Assignment - Could you transcribe exactly the lines below, from the line with "R31K near target F79, E81 and E108." through the line with "Binder R31 contacts target F79 and E108. Binder G59", and nothing else, leaving out the pictures?

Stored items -
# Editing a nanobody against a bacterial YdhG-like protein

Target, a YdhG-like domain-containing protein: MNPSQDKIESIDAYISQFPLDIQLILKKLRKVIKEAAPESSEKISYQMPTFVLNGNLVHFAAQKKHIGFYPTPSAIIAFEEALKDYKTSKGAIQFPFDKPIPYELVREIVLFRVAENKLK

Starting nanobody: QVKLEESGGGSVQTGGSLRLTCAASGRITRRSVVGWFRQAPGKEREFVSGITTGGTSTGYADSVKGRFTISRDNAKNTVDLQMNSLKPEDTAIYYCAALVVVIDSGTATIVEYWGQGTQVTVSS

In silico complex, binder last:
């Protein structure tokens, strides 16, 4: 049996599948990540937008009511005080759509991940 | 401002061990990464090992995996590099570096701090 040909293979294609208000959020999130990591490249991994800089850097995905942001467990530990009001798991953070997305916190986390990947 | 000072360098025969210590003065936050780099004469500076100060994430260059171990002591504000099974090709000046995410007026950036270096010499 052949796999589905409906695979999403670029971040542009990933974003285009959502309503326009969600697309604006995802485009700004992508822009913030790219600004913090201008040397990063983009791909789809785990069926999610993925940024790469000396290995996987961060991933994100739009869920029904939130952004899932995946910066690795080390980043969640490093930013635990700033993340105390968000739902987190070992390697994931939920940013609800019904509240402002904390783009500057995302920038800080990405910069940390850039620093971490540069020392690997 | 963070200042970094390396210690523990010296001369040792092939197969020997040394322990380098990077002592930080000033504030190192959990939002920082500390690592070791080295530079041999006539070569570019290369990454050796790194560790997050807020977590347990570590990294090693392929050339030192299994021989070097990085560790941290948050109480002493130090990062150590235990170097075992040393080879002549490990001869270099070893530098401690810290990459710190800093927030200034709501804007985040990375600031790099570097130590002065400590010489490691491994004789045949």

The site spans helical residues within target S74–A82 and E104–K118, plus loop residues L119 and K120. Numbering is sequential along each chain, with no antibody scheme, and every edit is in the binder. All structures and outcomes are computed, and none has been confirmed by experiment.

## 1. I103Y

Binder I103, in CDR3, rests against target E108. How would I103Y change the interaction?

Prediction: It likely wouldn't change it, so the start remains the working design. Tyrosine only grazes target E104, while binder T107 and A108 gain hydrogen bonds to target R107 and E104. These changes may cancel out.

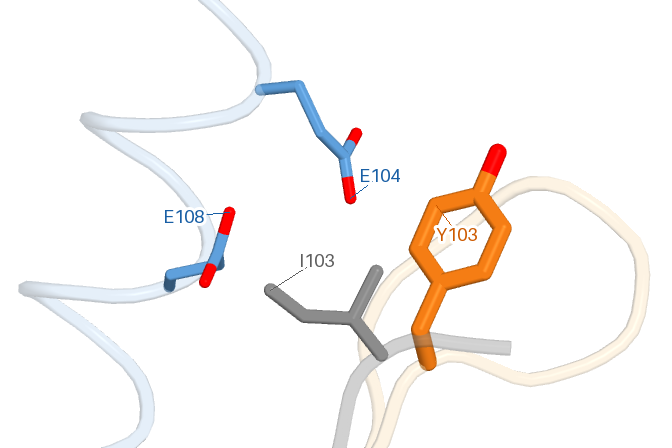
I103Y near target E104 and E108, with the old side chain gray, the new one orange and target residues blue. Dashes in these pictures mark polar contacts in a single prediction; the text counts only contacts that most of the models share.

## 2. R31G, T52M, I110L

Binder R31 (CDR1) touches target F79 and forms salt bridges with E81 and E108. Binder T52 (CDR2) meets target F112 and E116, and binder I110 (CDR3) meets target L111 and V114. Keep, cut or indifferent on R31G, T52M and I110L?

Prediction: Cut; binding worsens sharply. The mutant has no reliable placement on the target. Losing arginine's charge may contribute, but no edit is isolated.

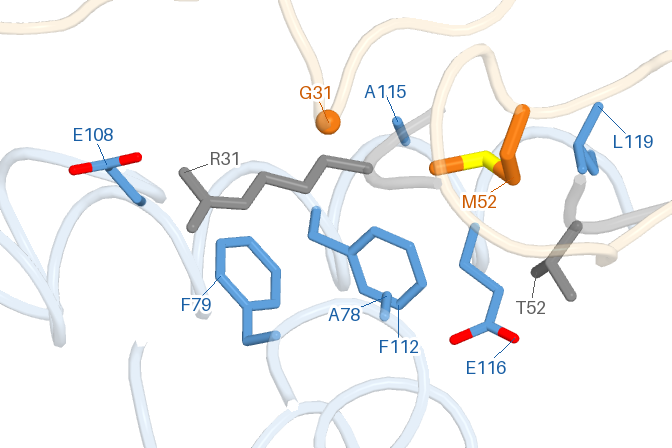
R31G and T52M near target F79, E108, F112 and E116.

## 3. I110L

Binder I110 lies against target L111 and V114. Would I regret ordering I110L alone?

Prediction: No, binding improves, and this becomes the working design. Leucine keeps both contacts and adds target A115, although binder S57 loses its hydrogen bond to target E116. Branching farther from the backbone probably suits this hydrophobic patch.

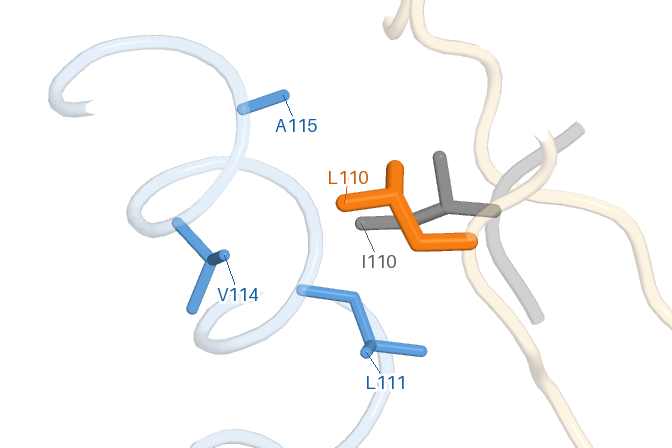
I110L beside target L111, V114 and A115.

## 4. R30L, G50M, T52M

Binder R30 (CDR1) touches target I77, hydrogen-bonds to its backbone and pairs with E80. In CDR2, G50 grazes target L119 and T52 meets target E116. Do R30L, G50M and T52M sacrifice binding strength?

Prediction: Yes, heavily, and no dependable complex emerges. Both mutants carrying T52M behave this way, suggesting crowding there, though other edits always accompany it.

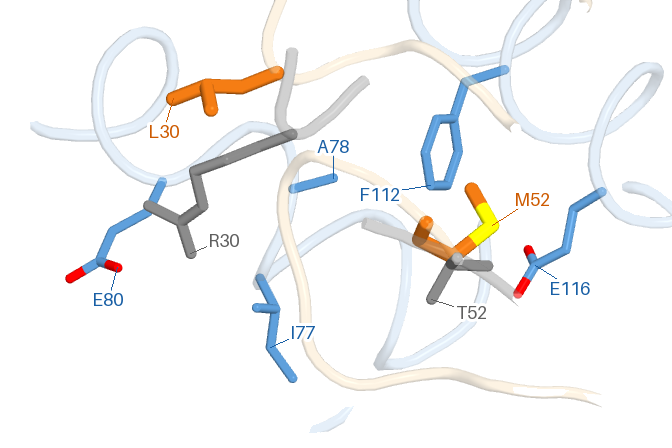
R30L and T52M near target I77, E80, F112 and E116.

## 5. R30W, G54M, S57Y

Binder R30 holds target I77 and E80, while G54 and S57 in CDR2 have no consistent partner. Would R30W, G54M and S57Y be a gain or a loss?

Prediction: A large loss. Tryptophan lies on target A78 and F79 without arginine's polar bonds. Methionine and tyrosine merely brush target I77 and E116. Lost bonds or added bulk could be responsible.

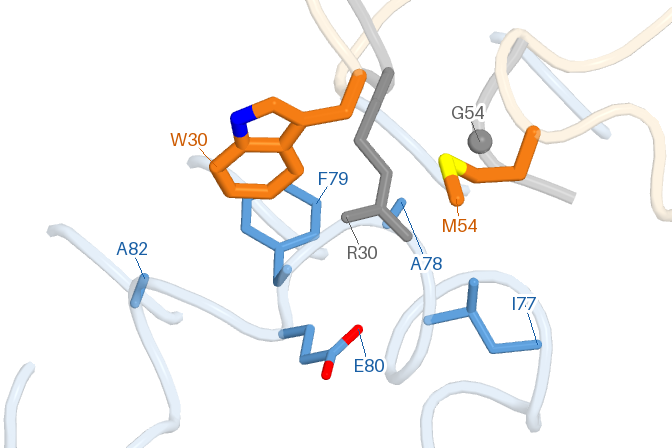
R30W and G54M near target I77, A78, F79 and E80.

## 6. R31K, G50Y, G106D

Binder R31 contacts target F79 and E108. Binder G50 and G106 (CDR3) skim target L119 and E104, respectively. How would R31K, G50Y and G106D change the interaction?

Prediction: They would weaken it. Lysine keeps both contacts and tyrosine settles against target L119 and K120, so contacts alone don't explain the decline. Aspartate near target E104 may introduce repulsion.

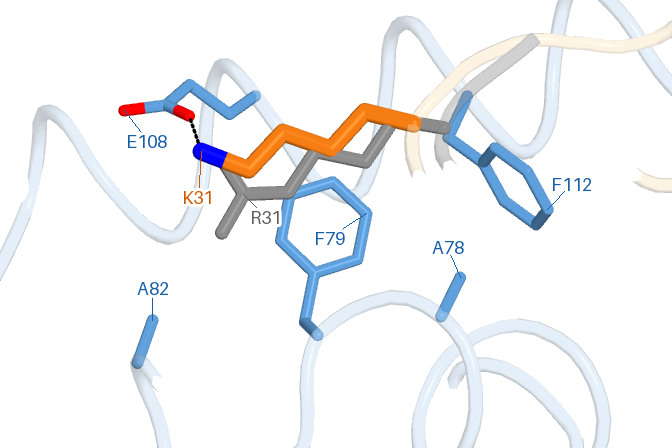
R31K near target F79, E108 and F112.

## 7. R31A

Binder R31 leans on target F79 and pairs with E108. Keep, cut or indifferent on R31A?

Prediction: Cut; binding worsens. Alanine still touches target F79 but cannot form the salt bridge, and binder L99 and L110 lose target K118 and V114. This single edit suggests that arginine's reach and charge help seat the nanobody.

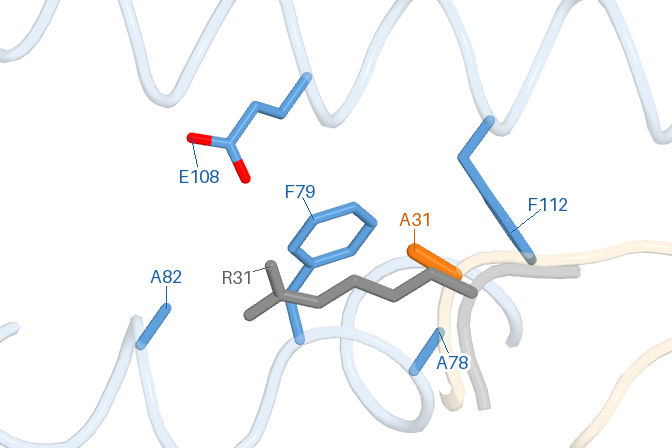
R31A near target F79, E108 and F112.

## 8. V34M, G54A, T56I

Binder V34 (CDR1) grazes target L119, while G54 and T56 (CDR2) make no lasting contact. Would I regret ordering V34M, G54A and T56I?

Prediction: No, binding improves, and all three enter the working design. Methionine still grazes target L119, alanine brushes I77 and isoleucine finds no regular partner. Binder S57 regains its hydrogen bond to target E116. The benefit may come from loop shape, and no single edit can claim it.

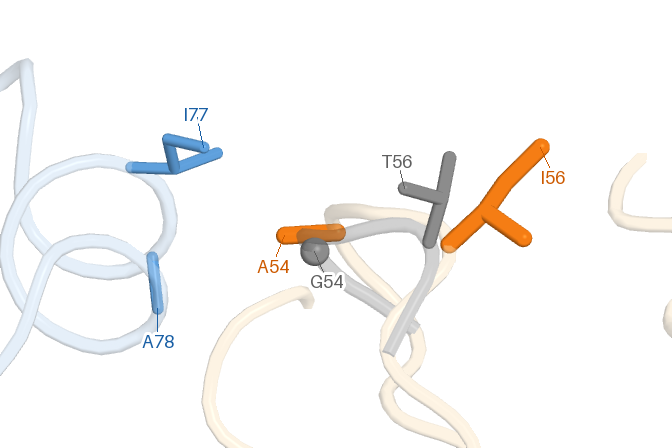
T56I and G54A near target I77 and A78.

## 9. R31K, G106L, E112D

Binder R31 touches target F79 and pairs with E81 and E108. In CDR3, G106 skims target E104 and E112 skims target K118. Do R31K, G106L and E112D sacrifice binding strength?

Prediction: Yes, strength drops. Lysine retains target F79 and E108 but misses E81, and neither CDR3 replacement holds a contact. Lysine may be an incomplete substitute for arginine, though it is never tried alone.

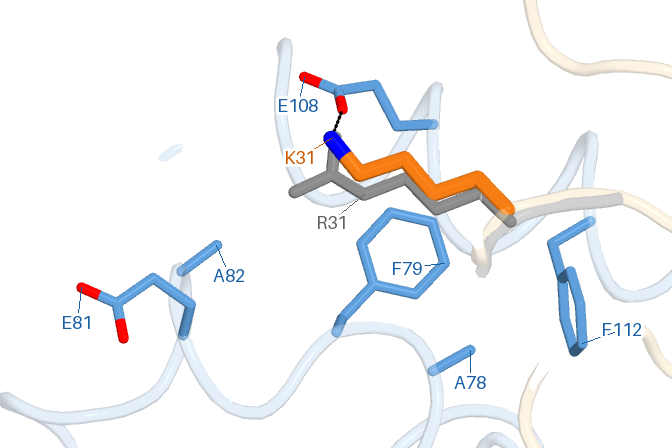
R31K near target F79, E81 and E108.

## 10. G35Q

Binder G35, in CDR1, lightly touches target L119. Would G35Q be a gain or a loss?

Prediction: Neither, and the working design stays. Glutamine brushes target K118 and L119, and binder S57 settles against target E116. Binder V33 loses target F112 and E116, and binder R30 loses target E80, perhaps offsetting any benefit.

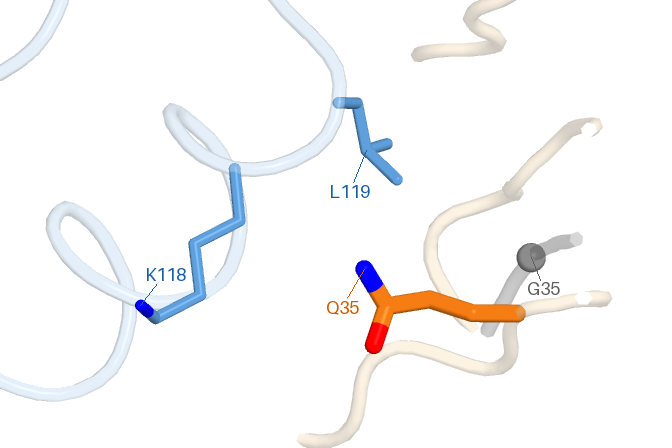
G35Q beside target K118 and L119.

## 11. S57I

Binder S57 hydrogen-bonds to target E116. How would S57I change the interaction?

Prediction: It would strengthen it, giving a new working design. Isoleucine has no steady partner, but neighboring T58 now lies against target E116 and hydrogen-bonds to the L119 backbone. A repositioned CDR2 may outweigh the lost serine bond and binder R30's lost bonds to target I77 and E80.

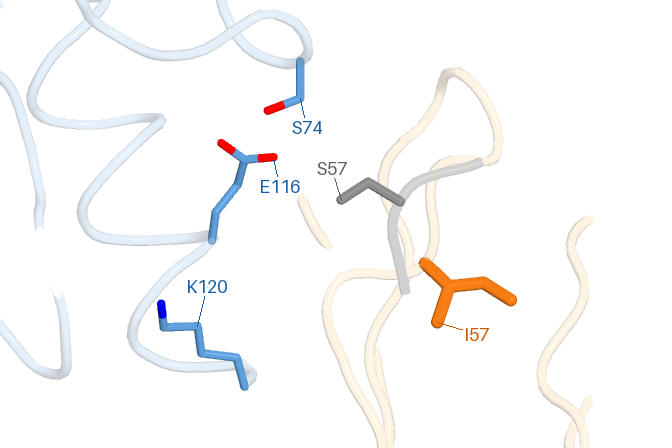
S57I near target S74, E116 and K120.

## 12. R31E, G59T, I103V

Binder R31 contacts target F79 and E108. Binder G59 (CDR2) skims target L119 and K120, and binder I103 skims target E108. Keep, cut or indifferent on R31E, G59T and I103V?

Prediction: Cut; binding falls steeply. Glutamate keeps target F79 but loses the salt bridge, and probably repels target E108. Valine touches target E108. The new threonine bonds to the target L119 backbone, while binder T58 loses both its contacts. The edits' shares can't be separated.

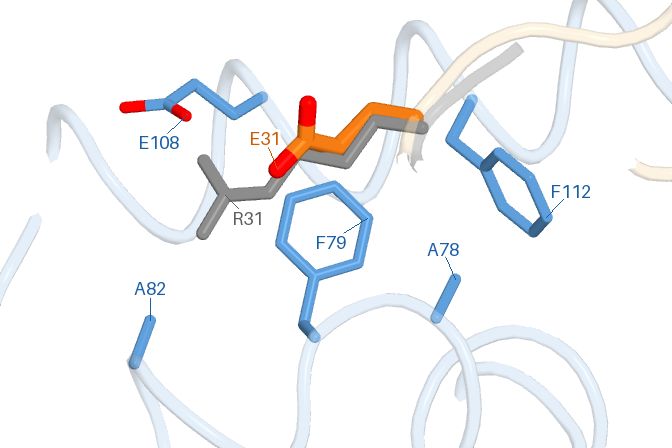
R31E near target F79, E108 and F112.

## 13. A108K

Your response -
R31K near target F79, E81 and E108.

## 10. G35Q

Binder G35, in CDR1, lightly touches target L119. Would G35Q be a gain or a loss?

Prediction: Neither, and the working design stays. Glutamine brushes target K118 and L119, and binder S57 settles against target E116. Binder V33 loses target F112 and E116, and binder R30 loses target E80, perhaps offsetting any benefit.

G35Q beside target K118 and L119.

## 11. S57I

Binder S57 hydrogen-bonds to target E116. How would S57I change the interaction?

Prediction: It would strengthen it, giving a new working design. Isoleucine has no steady partner, but neighboring T58 now lies against target E116 and hydrogen-bonds to the L119 backbone. A repositioned CDR2 may outweigh the lost serine bond and binder R30's lost bonds to target I77 and E80.

S57I near target S74, E116 and K120.

## 12. R31E, G59T, I103V

Binder R31 contacts target F79 and E108. Binder G59 (CDR2) skims target L119 and K120, and binder I103 skims target E108. Keep, cut or indifferent on R31E, G59T and I103V?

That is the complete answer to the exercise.